My second thought was that my head was pounding and something was wrong with my left shoulder. Every part of my body was fighting to let me know who was in the most pain. I think the back of my head won out, but then came the worst pain of all: I realized that I was still locked out.

Believe it or not, that second climb up the fire escape was a lot easier than the first. In addition to being drunk, now I was dizzy and in horrendous pain, but I made it up there. Slowly, I found my footing on the landing. I held onto the railing very tightly as I opened the door and rushed into the room.

Remember that lip on the door I told you about? Yep, it got me. I tripped on the lip of the door and fell forward with no time to react. I closed my eyes as the desk got closer to my face because I just couldn’t do anything else. The corner of my desk ripped through my forehead like a knife through cheese and I forgot all about the pain in my shoulder or the back of my head. Blood was gushing everywhere and Smokey was going nuts.
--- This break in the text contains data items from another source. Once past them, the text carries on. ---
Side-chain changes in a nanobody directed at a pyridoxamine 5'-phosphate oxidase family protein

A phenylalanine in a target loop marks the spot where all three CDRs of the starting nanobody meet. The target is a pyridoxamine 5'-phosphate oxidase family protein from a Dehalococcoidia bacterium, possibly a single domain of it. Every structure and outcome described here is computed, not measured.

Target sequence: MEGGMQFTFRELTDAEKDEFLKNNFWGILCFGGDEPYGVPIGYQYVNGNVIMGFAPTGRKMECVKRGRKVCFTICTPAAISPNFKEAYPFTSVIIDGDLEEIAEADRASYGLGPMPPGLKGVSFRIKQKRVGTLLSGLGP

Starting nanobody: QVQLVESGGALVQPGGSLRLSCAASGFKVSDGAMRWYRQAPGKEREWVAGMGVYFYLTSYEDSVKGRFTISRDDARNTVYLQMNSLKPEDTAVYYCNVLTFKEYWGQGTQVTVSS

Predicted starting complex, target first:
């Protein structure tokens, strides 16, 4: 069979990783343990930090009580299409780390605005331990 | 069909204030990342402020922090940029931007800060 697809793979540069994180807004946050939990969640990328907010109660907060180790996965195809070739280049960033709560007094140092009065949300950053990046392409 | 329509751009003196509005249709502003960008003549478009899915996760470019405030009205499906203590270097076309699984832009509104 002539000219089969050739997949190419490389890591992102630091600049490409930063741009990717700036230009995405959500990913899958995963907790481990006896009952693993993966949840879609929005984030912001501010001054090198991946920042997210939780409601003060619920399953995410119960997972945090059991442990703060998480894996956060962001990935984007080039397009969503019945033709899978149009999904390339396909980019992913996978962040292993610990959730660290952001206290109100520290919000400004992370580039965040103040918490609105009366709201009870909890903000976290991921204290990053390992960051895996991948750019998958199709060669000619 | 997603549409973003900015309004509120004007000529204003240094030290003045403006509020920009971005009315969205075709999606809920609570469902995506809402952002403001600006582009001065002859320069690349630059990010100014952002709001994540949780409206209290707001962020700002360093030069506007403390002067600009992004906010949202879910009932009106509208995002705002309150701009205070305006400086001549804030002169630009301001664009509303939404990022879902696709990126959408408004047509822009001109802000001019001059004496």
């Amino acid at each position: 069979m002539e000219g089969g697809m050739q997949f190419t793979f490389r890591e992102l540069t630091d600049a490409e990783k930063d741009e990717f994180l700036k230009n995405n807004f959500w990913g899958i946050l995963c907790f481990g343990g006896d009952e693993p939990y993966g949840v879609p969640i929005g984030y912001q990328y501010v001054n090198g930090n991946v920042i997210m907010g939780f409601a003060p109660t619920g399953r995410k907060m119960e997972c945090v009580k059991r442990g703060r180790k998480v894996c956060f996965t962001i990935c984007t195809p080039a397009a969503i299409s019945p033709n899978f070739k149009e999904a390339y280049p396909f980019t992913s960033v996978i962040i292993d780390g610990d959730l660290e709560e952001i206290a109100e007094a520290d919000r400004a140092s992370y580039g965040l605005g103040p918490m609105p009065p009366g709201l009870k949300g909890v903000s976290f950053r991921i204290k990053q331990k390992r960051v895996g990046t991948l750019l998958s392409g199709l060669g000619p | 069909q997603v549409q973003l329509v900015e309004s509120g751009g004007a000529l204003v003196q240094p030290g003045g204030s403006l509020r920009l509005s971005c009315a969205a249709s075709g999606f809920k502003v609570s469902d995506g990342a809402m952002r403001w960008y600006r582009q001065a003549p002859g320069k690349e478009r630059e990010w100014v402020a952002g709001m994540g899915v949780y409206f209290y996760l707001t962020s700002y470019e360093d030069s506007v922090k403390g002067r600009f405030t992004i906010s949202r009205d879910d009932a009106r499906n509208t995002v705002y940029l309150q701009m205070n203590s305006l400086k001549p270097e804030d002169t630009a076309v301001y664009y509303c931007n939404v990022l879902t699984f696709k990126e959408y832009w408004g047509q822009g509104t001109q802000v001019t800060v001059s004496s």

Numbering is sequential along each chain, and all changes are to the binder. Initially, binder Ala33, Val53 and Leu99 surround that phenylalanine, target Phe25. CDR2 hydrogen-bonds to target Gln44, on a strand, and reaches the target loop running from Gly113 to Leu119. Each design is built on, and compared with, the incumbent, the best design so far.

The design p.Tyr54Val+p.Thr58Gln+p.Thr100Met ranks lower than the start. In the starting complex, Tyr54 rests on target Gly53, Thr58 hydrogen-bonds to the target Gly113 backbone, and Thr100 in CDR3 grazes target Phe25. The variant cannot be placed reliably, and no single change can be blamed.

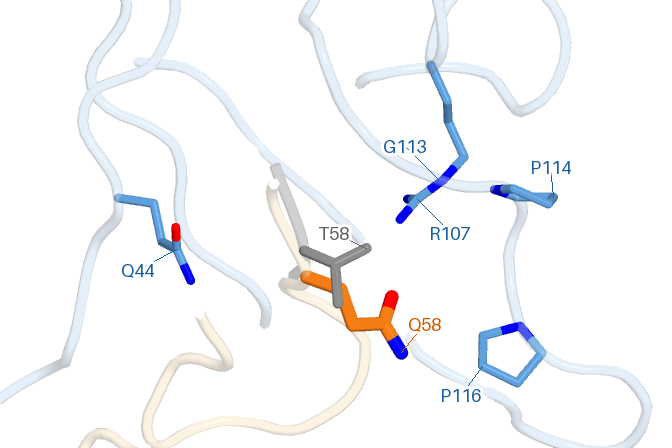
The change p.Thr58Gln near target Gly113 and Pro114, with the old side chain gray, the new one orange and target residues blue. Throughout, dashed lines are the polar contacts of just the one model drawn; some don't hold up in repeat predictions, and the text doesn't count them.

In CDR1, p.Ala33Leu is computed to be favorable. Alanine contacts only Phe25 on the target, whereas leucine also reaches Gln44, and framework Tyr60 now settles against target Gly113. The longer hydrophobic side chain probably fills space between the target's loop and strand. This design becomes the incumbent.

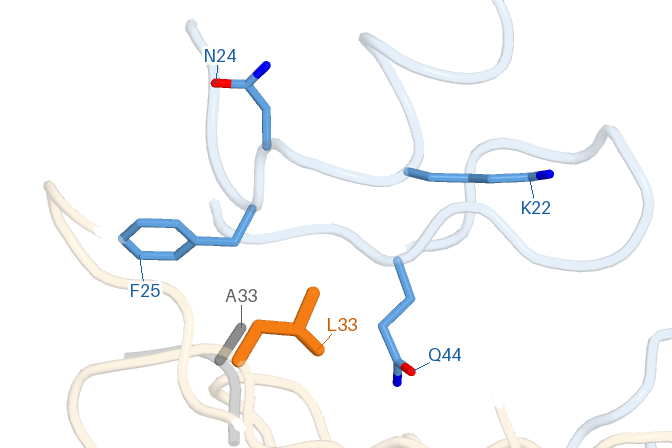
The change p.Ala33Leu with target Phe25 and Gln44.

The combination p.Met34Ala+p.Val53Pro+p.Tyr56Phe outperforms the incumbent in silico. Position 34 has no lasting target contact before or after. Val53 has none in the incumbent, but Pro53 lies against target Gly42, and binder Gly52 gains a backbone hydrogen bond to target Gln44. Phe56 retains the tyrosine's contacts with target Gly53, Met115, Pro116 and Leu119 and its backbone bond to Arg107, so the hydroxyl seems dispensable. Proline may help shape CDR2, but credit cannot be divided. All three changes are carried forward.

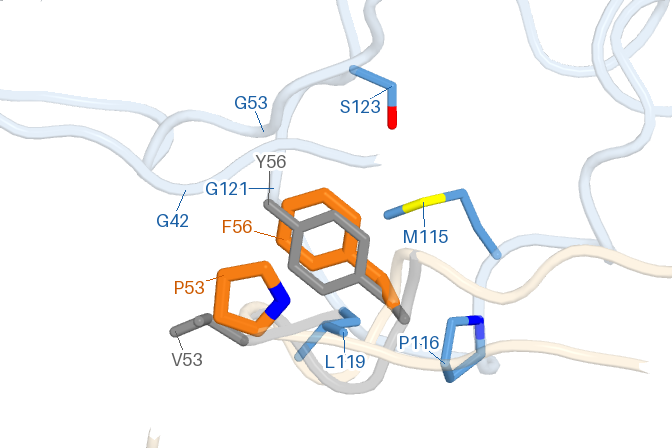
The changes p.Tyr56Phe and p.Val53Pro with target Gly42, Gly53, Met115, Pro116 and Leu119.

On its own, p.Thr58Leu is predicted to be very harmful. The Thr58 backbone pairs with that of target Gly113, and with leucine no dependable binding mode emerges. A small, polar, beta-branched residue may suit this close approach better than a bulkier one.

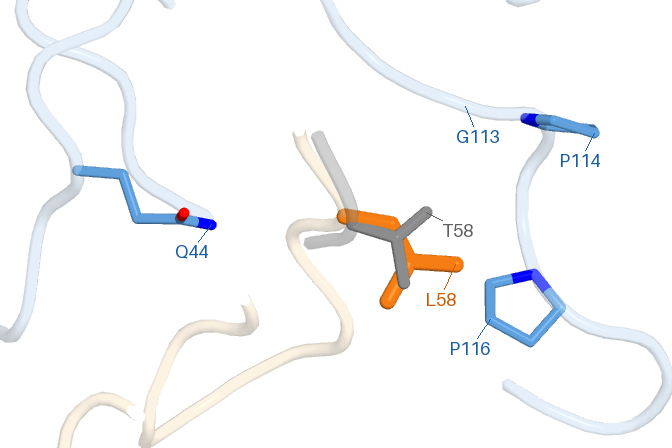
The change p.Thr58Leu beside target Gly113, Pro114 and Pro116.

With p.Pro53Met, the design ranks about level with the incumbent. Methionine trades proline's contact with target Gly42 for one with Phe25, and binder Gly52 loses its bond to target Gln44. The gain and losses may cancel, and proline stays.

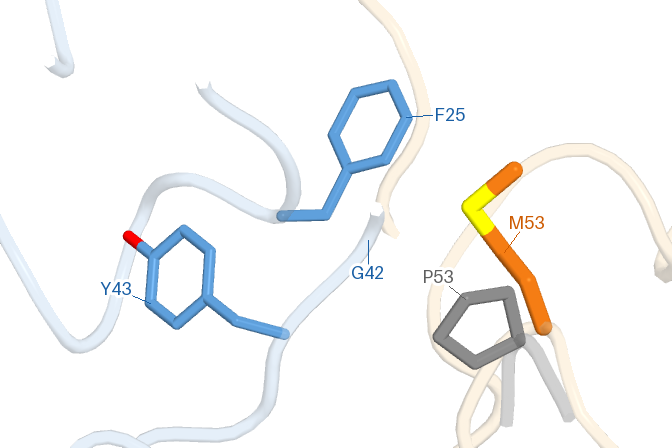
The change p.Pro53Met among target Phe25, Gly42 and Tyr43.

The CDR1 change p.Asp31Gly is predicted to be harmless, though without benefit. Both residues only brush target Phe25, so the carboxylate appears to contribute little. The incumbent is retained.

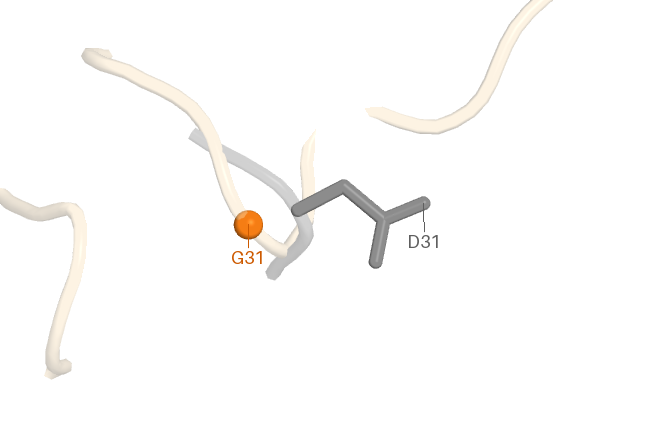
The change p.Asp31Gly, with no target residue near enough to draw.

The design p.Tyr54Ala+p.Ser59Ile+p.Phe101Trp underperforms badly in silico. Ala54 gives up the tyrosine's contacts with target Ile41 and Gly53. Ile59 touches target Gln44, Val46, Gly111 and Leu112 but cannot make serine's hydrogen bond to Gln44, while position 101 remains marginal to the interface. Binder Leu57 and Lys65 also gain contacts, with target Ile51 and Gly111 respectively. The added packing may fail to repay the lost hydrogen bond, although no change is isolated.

I couldn’t get myself off the floor partly because the pain was too intense and partly because of all the blood that was now in my eyes. I tried but I just couldn’t lift myself and Smokey’s barking and jumping around like a lunatic were not helping the situation. It was barely light outside, and I had to squint to see anything at all. I knew I should call my girlfriend because I needed to go to the hospital, but the phone was all the way through the bedroom, through the long hallway past the bathroom and then in the corner of the living room. I dragged myself through the house leaving blood everywhere as I crept to the phone and finally dialed her number.  

“You’re not gonna believe this, I’m bleeding. I fell off the fire escape, and..”

(Cutting me off) “Oh my God Is Smokey OK?”
“I’m fucking bleeding, he’s jumping all over me, HE’S FINE – I’m not OK!”

“Are you drunk?”

“Of course I’m drunk, what would I be doing on that fire escape if I was sober? It’s not even attached to the house! I need help over here. I can’t get off the floor”

“Go to bed and call me tomorrow – you’re so dramatic” and she hung up.

I think that’s the exact moment I knew that I would marry that girl.

I got Weezie’s answering machine next (she told me later that she was in bed hysterical laughing listening to me leave the message because all she could understand was me slurring “Hooka…Hooka…it’s not right…I fell off the fire escape…you have my keys…”

I finally got a friend to come over and take me to the hospital and a few hours later I was back in my bed with torn ligaments and a slight concussion after a good “talking to” from the doctor in the Emergency Room about drinking. I was so out of it that I was agreeing to his points and nodding to everything he said and didn’t realize that he was talking about me. I stupidly thought he was just making small talk about the way people drink when they’re in college.

I had just fallen asleep when I woke up to Weezie hysterical laughing as she stood above me dangling my keys. I tried to explain what happened, but she just kept laughing. She thought it was poetic justice for me leaving her alone at the Formal last night.

When my girlfriend came over, she couldn’t believe how seriously I was hurt. She thought I was just drunk and rambling on when I called her. I immediately forgave her because I was in love with her. I also immediately forgave her because no one else would take care of me and clean up my apartment and I was starving. I was heavily medicated that day but still made it out to the bars two nights later.

I wish I could say that night was a wakeup call for me and that I never got that drunk again, but that would be a lie. I had to leave school early and get an incomplete in all my classes and I looked like Mikhail Gorbachev with that big gash that went from my hairline to the top of my nose. I made scars trendy way before Harry Potter did but it didn’t go away for over two months and I had trouble with my left shoulder for much longer than that. I was in a sling and it was impossible to do anything for myself. I wish I could also say that was the last time that I got hurt while I was drunk (see broken ankle number one, broken ankle number two, St. Patrick’s Day 2009 when I fell face first into a brick wall and looked like Rhianna, etc.) As the saying goes: if you fall off the horse, you get right back on and I‘m pretty sure that applies to fire escapes too.